Dr. Ron Karnaugh '84
Former Olympic Swimmer, MD
Ron Karnaugh first competed internationally at the 1986 Goodwill Games and then made virtually every US national team through the 1998 World Championships, despite attending medical school beginning shortly after the Barcelona Olympics, graduating from the New Jersey College of Medicine and Dentistry in 1997. In 1992 Karnaugh was the top-ranked swimmer in the 200 individual medley, and was expected to medal at Barcelona. But at the Opening Ceremony, his father, Peter, while watching his son march into the Olympic Stadium, suffered a heart attack, collapsed, and died. Ron Karnaugh knew nothing of this until later that night when USOC Executive Director Harvey Schiller and Board member George Steinbrenner came to his room in the Olympic Village to tell him. Steinbrenner, well-known as the owner of the New York Yankees, saw that his mother was concerned about how they would pay for Ron’s medical school, starting that fall, but Steinbrenner told them not to worry, and financed the schooling of the man he would later call “Doctor Ron.”

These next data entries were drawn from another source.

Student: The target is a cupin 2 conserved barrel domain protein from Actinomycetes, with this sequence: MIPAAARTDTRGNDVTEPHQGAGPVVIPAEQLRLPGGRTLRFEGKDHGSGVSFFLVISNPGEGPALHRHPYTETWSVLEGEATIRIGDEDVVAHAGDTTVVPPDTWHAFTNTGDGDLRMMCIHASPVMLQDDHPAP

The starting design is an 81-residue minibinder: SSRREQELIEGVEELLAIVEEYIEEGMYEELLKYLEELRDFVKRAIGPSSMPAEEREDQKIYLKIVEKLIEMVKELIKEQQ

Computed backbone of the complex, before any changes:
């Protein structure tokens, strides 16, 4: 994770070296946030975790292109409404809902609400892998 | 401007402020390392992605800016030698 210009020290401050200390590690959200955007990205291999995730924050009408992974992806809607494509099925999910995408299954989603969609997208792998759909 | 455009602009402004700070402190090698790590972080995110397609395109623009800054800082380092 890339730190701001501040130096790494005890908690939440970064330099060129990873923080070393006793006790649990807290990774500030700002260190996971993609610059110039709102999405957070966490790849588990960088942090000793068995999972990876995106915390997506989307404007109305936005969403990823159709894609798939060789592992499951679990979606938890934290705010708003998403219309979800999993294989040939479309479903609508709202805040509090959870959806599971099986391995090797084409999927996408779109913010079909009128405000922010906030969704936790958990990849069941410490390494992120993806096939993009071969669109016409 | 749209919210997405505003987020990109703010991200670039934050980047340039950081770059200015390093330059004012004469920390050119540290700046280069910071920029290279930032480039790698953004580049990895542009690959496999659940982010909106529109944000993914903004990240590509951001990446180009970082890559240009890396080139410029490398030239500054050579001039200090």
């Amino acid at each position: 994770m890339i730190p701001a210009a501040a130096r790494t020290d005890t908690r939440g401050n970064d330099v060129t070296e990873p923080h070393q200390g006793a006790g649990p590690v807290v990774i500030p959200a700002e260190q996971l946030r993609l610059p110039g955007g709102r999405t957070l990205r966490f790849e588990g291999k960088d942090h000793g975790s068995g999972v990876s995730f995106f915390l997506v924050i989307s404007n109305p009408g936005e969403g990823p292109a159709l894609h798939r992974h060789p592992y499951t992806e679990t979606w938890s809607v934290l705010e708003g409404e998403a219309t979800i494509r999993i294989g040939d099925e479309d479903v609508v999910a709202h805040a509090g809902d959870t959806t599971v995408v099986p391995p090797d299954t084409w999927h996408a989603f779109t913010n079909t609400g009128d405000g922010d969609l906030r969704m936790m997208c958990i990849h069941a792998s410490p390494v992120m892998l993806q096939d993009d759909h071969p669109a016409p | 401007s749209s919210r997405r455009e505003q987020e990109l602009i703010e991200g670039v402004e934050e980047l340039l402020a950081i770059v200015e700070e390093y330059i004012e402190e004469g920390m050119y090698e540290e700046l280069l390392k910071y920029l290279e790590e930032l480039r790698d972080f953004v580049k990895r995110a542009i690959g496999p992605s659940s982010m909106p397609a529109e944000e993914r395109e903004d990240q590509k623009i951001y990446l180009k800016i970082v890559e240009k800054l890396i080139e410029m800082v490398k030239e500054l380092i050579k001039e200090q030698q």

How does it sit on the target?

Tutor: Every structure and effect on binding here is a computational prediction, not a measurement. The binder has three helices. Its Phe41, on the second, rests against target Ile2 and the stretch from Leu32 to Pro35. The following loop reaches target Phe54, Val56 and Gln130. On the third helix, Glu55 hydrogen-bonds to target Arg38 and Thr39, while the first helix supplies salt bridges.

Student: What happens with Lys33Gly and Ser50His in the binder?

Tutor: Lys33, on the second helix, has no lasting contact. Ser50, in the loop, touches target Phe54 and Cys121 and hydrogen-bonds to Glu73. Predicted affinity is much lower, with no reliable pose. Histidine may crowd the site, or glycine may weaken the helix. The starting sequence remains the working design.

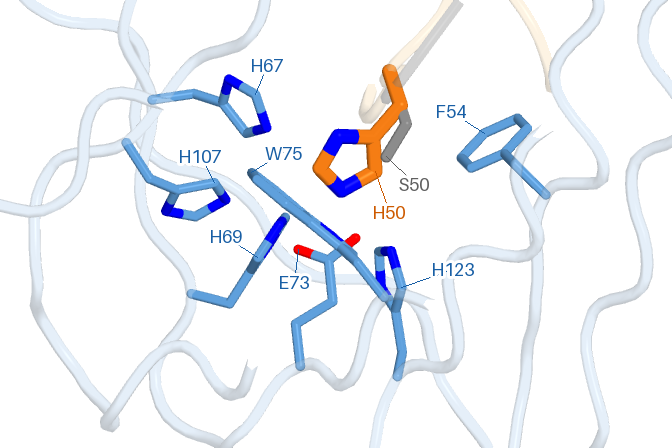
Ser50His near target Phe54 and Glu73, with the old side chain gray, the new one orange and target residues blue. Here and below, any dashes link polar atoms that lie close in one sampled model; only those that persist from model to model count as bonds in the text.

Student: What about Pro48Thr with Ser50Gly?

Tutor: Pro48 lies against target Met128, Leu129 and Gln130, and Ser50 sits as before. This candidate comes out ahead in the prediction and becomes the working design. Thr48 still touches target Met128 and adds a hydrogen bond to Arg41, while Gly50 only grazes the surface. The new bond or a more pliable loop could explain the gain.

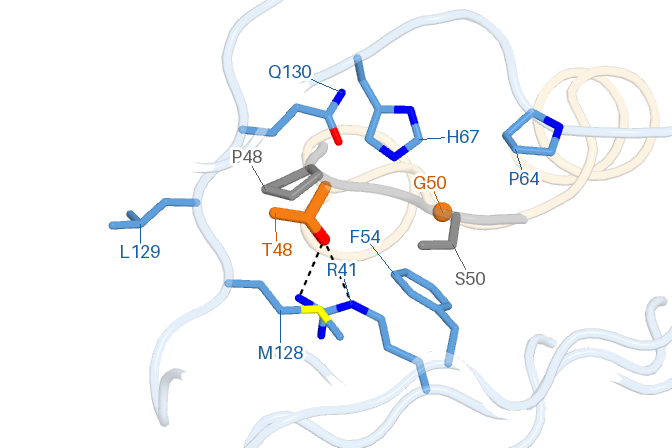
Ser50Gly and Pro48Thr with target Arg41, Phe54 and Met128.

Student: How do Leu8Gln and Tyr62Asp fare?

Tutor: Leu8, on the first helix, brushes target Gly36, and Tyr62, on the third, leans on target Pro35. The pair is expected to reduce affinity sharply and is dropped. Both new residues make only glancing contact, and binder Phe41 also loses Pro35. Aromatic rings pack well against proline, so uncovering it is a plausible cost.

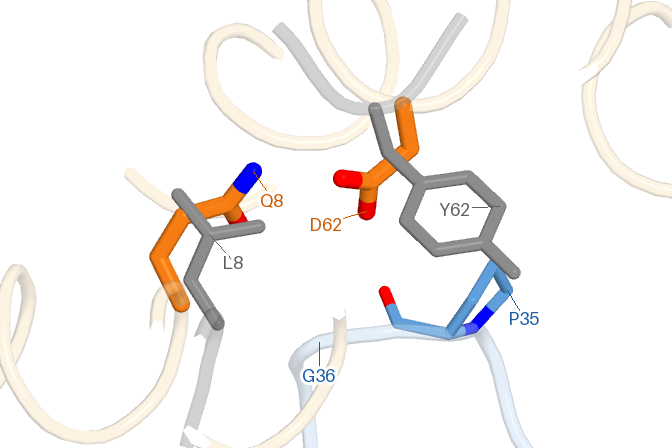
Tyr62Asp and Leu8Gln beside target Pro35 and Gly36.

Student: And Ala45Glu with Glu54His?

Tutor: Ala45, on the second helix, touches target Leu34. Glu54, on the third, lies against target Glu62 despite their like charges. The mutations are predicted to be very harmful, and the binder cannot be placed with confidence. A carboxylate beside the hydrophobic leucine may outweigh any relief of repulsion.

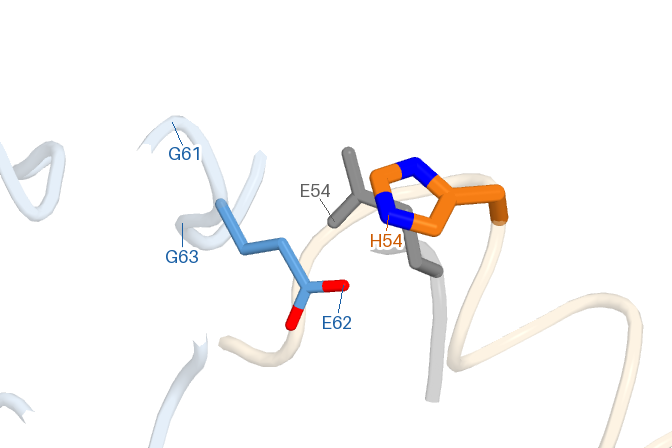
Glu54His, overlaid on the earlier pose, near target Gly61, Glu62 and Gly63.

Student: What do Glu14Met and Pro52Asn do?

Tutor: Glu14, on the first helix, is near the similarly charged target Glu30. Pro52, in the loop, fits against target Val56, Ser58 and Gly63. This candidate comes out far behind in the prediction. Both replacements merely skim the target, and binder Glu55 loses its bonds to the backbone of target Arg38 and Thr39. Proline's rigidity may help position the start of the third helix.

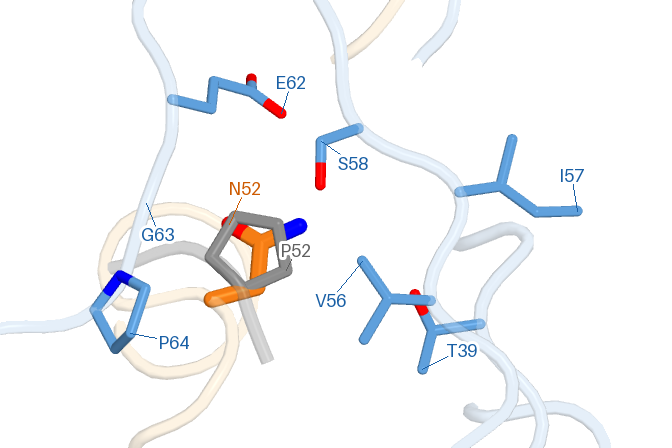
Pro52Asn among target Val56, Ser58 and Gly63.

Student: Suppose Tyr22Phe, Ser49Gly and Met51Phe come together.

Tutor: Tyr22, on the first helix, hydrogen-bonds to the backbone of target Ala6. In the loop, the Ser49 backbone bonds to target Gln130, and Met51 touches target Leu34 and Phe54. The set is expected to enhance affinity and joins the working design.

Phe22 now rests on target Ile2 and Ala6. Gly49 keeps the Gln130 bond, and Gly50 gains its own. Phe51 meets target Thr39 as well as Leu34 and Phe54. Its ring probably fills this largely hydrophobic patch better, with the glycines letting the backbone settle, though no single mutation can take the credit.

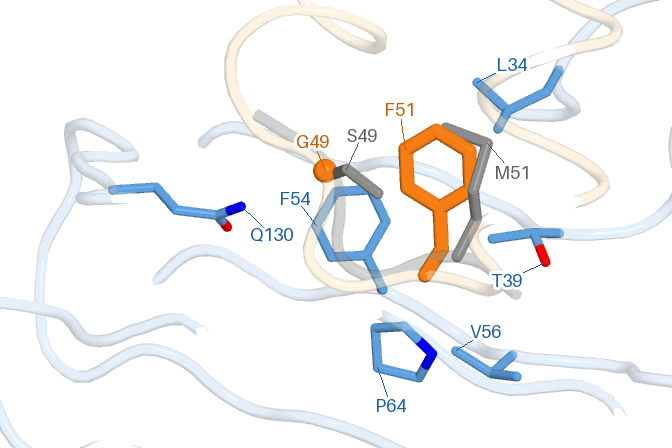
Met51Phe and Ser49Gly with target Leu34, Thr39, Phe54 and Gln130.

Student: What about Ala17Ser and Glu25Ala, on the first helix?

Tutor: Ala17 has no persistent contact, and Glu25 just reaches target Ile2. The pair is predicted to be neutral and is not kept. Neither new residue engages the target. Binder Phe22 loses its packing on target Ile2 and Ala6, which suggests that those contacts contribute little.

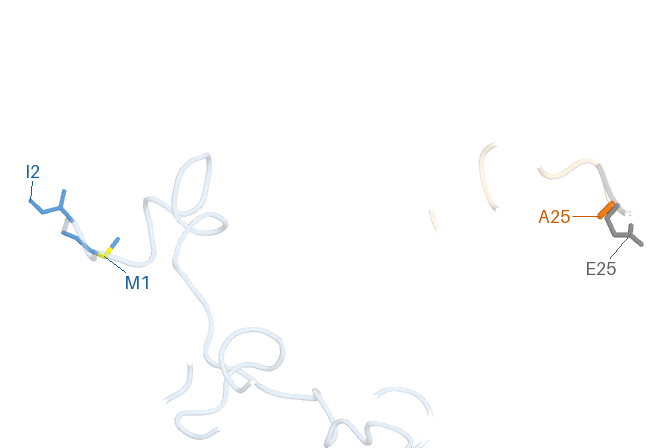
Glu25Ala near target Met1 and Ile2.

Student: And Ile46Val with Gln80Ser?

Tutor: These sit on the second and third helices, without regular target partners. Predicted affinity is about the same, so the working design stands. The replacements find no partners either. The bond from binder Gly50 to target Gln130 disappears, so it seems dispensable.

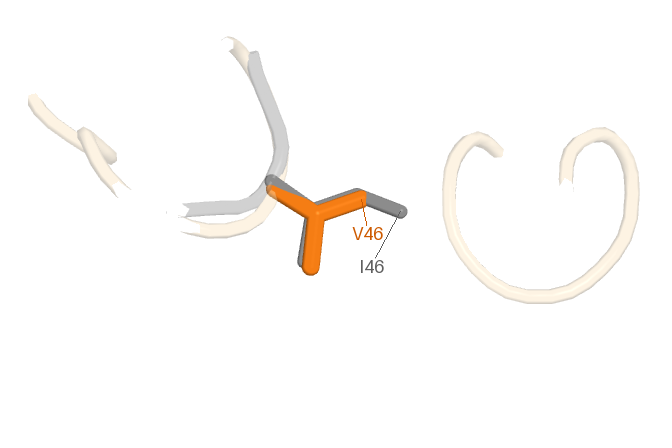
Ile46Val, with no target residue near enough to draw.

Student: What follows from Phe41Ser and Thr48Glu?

Karnaugh was a frequent medalist at international competitions, winning a bronze at the 1996 Pan-Pacifics in the 200 IM, two bronzes in the 1996 short-course Worlds, a silver at the 1998 Goodwill Games in the 200IM, and a bronze in the 200IM at the 1998 World Championships. In 1993 he broke the American record in the 200IM. Now a practicing interventional physiatrist, Karnaugh continues to swim and win in masters’ competitions.